TASK DIRECTIONS:
Set down exactly the lines of the listing below, please, beginning with the first and ending with the line that holds "The predicted pose".

INFORMATION SHOWN:
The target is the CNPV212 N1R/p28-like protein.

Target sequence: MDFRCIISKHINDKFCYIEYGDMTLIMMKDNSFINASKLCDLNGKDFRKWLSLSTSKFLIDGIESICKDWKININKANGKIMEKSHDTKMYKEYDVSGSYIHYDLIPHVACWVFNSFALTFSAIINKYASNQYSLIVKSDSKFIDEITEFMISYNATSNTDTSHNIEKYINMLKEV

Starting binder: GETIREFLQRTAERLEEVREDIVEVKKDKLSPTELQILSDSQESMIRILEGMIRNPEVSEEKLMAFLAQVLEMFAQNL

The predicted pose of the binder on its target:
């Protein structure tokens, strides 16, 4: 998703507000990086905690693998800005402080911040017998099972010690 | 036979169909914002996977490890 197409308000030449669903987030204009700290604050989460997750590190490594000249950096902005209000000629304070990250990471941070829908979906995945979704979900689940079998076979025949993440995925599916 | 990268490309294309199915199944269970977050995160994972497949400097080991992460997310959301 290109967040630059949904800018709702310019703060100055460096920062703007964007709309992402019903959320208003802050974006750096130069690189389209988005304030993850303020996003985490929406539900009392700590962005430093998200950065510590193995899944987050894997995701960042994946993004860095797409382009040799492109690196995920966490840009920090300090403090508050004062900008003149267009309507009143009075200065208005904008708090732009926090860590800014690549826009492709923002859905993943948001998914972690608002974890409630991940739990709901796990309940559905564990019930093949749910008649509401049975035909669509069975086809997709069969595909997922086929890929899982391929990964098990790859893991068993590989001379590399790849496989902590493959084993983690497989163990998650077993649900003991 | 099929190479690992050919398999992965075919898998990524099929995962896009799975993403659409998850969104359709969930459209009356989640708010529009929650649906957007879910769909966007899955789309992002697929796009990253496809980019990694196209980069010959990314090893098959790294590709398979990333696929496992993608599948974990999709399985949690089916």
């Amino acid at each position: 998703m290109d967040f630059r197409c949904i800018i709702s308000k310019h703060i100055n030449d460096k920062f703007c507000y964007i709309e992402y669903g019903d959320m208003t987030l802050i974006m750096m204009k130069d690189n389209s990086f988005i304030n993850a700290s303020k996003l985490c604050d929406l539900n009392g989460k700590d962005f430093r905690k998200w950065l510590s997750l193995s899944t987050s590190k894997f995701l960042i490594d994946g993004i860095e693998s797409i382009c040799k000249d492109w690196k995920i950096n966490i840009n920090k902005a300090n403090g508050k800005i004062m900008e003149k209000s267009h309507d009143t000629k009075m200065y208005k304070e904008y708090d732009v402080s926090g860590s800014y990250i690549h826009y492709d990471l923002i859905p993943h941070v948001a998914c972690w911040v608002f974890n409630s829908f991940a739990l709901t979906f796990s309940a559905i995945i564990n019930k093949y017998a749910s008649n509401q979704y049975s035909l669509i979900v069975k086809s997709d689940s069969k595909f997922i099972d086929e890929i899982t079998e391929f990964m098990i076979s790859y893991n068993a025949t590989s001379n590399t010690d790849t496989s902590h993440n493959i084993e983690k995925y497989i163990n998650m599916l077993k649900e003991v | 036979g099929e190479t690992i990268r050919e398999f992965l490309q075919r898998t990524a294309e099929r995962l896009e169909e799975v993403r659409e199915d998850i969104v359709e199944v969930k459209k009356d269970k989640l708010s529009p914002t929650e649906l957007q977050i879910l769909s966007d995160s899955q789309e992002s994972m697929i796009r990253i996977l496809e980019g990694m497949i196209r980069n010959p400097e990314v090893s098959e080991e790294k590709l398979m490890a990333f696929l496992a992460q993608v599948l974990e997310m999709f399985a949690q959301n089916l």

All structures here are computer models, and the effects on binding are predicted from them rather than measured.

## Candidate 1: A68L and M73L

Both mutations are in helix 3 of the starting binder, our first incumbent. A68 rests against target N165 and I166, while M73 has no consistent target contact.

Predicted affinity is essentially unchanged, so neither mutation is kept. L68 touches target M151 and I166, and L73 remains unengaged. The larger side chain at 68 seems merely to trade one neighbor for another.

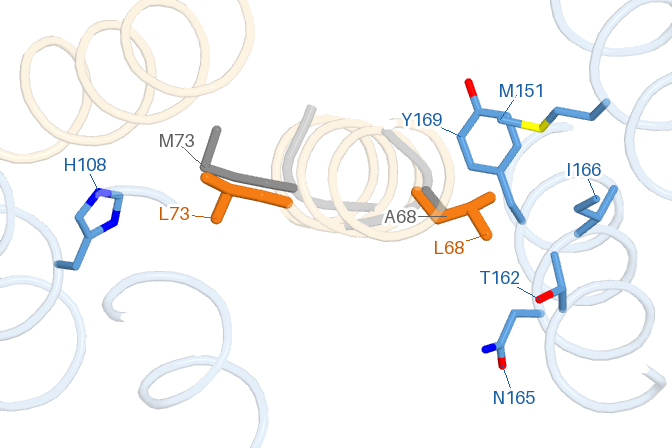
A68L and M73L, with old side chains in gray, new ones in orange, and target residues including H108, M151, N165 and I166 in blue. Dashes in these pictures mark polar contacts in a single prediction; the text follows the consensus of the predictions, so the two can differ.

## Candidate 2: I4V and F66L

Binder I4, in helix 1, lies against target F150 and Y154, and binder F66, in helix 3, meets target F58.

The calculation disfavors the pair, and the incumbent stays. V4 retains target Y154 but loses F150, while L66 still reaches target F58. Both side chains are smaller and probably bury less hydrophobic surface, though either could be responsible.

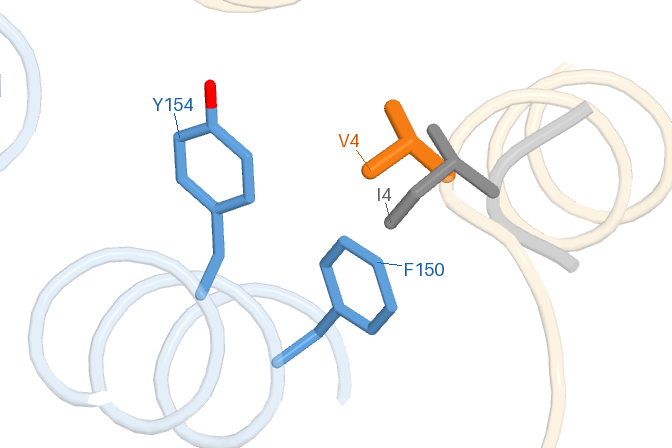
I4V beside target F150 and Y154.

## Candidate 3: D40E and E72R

COMPLETED EXERCISE:
The target is the CNPV212 N1R/p28-like protein.

Target sequence: MDFRCIISKHINDKFCYIEYGDMTLIMMKDNSFINASKLCDLNGKDFRKWLSLSTSKFLIDGIESICKDWKININKANGKIMEKSHDTKMYKEYDVSGSYIHYDLIPHVACWVFNSFALTFSAIINKYASNQYSLIVKSDSKFIDEITEFMISYNATSNTDTSHNIEKYINMLKEV

Starting binder: GETIREFLQRTAERLEEVREDIVEVKKDKLSPTELQILSDSQESMIRILEGMIRNPEVSEEKLMAFLAQVLEMFAQNL

The predicted pose of the binder on its target:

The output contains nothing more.